In ons land is de Heggenmus overwegend een standvogel, in de winter aangevuld met overwinteraars uit Scandinavië en Noord-Duitsland. Dan is hij bijzonder onopvallend en scharrelt graag onder de voederplank en steeds in de buurt van struiken (veiligheid!) zijn kostje bij elkaar.
Door zijn schutkleur en het stiekeme gedrag, zich bijna als een muis voortbewegend met een schokkerig loopje, valt de Heggenmus nauwelijks op. De naam Heggenmuis zou misschien toepasselijker zijn.
Kenmerkende zang
De wat slepende zang lijkt een beetje op die van een roodborst, maar ontbeert de heldere ‘waterval’ van parelende klanken, is zachter en minder gevarieerd.
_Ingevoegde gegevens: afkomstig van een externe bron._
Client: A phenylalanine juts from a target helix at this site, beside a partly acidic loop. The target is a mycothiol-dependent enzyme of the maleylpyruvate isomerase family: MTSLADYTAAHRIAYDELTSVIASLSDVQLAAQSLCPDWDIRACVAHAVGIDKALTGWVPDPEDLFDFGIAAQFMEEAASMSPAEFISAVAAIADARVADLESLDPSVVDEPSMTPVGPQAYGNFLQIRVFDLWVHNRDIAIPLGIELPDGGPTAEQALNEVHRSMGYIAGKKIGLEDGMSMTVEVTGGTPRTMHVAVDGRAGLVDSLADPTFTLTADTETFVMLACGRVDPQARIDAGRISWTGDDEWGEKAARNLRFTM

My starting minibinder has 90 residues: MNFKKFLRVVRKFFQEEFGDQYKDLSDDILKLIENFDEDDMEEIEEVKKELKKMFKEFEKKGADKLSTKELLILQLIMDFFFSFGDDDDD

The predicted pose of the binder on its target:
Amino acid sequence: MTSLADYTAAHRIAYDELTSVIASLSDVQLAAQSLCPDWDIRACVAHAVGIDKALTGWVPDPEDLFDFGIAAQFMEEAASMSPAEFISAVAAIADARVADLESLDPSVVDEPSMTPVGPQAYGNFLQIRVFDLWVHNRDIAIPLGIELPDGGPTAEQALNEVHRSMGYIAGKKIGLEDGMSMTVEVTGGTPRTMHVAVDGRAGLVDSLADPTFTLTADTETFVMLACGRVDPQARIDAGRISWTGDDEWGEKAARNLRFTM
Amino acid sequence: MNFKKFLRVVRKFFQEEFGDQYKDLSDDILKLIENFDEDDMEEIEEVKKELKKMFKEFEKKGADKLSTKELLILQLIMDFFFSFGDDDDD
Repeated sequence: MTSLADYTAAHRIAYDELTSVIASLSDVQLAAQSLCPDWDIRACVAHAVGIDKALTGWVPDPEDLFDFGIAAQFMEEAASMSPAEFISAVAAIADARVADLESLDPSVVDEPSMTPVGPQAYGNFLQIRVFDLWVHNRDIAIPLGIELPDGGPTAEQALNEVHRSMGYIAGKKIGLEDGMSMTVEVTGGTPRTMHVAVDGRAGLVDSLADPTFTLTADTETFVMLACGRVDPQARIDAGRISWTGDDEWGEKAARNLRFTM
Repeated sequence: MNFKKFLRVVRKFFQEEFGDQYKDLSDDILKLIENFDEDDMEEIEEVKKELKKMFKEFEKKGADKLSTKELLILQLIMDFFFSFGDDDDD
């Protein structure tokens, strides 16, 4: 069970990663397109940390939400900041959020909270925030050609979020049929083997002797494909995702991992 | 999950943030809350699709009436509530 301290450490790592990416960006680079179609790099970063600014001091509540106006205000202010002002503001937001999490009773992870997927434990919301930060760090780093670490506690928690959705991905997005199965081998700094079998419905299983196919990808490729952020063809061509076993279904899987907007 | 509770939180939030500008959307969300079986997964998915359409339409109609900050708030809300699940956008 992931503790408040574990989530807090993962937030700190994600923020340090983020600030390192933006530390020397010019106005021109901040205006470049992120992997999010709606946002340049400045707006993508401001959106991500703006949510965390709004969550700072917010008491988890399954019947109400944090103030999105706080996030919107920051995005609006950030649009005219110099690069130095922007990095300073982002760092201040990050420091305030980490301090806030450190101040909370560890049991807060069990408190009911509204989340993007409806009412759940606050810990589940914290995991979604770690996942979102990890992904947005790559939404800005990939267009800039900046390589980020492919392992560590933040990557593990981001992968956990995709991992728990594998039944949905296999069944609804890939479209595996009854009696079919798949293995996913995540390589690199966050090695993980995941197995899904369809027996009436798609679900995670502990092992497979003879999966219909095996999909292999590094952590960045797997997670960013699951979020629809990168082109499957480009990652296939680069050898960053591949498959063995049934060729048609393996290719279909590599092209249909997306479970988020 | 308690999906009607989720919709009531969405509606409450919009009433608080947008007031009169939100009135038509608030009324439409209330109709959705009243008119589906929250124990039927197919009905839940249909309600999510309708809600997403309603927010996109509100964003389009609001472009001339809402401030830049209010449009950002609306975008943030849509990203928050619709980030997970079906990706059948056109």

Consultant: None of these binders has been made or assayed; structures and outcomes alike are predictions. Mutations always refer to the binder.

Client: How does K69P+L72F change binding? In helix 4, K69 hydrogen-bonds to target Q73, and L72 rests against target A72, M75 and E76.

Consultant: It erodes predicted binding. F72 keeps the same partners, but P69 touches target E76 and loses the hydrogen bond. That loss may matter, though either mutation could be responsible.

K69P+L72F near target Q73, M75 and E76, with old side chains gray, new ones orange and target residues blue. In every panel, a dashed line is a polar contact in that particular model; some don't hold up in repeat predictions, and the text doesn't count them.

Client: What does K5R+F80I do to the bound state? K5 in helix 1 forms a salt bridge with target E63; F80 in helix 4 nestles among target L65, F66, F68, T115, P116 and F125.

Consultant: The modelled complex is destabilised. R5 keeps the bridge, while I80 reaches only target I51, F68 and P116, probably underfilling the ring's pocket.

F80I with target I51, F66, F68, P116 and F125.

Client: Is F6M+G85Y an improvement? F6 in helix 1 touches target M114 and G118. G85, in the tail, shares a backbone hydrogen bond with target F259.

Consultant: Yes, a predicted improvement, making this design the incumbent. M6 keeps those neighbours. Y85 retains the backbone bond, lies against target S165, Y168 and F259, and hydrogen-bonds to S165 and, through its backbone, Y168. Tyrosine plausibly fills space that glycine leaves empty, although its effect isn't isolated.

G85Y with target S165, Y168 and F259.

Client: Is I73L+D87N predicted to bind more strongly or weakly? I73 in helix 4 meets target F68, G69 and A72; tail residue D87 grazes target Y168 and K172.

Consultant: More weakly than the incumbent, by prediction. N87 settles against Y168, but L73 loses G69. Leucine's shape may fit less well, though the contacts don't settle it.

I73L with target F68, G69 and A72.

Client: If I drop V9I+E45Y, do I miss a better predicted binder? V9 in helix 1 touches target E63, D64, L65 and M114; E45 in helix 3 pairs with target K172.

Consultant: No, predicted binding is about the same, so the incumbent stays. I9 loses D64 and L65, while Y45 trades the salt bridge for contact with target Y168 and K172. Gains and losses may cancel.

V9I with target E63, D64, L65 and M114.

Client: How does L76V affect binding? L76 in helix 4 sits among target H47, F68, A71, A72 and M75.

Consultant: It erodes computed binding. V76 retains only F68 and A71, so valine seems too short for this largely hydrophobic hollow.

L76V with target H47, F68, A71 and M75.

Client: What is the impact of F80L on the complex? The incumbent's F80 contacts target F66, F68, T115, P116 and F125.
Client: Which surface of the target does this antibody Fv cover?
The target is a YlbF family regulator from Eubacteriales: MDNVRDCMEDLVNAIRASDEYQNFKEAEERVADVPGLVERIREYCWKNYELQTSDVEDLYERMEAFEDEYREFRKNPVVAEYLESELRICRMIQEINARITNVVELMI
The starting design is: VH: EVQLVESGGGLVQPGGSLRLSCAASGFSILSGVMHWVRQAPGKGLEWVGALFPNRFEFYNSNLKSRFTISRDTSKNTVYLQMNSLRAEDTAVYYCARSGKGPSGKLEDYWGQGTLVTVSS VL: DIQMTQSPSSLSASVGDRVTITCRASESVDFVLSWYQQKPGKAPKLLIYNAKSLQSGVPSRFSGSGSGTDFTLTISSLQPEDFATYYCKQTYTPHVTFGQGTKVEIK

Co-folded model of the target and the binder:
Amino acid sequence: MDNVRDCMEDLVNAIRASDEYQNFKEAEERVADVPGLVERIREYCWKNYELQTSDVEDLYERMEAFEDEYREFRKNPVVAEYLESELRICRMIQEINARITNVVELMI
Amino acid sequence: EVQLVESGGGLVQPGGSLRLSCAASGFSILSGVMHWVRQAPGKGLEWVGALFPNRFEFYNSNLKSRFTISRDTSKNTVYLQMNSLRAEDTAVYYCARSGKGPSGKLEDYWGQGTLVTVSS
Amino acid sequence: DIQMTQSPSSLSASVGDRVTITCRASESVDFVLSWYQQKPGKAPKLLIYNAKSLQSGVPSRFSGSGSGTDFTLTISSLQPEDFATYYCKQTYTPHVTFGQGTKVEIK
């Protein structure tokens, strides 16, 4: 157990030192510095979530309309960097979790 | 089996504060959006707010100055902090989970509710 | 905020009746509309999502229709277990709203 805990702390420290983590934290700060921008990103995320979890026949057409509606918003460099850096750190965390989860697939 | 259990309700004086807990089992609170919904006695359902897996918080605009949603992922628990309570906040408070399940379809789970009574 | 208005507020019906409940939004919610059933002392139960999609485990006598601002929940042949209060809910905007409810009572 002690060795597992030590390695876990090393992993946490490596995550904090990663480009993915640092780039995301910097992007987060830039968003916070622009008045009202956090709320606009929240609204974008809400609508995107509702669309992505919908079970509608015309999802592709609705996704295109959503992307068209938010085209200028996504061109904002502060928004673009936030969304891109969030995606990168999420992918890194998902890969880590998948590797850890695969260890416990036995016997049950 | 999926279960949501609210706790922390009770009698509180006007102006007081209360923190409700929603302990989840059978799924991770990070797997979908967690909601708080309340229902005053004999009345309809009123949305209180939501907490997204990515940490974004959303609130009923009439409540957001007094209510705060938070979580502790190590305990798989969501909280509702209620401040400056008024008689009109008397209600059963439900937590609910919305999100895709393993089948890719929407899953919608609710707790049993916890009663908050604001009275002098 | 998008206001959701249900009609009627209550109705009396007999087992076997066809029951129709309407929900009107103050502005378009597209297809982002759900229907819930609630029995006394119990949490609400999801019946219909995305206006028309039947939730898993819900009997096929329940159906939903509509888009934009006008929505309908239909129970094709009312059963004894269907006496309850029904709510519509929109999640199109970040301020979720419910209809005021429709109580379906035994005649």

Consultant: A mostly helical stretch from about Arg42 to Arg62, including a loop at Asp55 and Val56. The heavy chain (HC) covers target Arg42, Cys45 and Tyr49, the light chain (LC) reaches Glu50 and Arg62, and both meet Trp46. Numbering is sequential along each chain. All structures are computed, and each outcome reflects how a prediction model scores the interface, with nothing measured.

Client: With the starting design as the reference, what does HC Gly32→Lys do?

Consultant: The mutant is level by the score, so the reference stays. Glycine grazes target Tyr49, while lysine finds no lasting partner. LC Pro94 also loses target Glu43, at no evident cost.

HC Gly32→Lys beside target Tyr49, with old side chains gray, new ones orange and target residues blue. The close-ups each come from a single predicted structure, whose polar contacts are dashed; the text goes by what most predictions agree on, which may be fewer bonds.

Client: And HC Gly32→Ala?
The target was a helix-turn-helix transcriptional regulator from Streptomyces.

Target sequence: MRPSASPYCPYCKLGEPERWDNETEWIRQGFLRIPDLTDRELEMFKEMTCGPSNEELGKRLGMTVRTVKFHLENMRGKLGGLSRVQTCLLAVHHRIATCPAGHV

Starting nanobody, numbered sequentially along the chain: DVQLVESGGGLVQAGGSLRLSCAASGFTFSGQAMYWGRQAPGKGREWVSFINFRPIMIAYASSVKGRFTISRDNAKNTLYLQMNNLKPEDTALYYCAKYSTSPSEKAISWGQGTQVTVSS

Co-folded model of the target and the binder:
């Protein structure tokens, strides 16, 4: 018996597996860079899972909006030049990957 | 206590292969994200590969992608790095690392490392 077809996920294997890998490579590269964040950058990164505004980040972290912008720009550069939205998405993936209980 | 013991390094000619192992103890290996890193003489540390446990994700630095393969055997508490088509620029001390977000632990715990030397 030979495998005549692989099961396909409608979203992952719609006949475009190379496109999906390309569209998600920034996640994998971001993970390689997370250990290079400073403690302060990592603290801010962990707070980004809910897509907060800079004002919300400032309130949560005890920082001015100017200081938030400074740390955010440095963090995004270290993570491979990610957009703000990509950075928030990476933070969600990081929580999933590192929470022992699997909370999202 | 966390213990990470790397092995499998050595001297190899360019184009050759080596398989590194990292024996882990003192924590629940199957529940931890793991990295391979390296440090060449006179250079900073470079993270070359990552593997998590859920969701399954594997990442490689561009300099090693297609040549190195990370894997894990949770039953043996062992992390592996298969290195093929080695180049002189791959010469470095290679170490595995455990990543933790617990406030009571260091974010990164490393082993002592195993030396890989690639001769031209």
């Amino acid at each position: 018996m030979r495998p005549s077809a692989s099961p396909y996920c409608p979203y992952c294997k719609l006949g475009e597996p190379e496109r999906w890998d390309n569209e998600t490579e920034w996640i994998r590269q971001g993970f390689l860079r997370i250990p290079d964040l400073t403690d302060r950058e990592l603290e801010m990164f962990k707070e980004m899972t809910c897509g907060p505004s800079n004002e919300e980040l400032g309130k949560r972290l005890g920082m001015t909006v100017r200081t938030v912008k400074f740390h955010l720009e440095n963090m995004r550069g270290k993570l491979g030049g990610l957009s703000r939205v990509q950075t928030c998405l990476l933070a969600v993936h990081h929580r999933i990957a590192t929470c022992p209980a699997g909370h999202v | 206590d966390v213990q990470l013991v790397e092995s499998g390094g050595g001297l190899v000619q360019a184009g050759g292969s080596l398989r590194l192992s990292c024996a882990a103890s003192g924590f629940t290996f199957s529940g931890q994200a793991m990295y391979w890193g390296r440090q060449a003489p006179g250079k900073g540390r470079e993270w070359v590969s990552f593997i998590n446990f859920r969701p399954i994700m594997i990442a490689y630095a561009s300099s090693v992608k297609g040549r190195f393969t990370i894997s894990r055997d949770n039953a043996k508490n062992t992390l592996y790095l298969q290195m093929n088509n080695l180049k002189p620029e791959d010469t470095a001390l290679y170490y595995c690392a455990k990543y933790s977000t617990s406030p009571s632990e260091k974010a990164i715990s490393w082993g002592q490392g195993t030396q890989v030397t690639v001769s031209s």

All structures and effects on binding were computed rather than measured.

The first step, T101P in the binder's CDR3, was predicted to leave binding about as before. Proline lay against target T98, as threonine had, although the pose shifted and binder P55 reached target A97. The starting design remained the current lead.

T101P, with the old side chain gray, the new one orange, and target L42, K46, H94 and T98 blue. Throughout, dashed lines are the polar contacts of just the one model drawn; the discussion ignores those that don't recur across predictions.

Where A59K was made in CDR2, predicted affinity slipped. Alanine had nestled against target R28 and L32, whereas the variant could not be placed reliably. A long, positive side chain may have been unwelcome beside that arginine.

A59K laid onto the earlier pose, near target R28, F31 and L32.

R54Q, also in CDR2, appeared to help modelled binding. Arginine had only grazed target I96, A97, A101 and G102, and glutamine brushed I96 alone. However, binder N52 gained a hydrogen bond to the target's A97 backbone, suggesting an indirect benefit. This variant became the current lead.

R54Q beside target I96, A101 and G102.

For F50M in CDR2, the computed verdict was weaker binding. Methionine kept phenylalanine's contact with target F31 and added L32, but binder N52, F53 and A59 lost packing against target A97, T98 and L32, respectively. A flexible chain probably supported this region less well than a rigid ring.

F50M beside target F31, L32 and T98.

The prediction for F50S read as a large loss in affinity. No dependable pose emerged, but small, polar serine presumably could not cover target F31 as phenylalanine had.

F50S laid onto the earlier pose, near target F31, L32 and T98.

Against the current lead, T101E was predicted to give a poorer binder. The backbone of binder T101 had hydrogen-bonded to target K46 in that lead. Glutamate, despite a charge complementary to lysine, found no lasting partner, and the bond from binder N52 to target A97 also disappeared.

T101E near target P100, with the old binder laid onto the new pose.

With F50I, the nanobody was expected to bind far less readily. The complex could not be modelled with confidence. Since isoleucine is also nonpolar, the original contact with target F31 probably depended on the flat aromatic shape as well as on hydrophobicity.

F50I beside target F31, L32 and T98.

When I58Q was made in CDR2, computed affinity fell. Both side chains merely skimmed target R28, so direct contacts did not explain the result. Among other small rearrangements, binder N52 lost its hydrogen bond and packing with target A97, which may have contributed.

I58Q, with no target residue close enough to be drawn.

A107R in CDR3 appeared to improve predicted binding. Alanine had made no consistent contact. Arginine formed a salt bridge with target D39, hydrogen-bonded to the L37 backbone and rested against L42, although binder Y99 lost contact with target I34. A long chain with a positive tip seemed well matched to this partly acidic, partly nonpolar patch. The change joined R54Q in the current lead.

De dunne priemsnavel verraadt dat de heggenmus hoofdzakelijk een insecteneter is, met tevens kleine zaden op het menu.
Algemene broedvogel
De Heggenmus is een van de algemenere vogelsoorten van ons land. Met rond de 200.000 broedparen staat hij in de Top 15 van algemeenste broedvogels. De dichtheden zijn het grootst in boerenland met veel heggen, stedelijke omgeving met veel groen, en struweelrijke duinen. In bossen is het een bewoner van randen en verjongingsplekken. Heggenmussen houden niet van grote aaneengesloten bossen; in grote landbouwgebieden zonder struiken ontbreekt de soort doorgaans.
Dichtheid broedvogels Heggenmus (Bron: Sovon Vogelatlas)
Heggenmussen kunnen twee tot drie broedsels per jaar grootbrengen. Hoewel ze dus in februari al beginnen te zingen, vindt de eerste eileg meestal pas vanaf begin april plaats. Het nest bestaat uit vier tot zes eieren.
Licht afnemende trend
Heggenmussen hadden een tijdlang het tij mee. Ze wisten te profiteren van de stadsuitbreiding en bosaanleg in de lage delen van het land, waar ze een halve eeuw geleden lang niet zo algemeen waren als nu. Op de hoge gronden waren aangeplante productiebossen in de jonge fase heel geschikt om in te nestelen.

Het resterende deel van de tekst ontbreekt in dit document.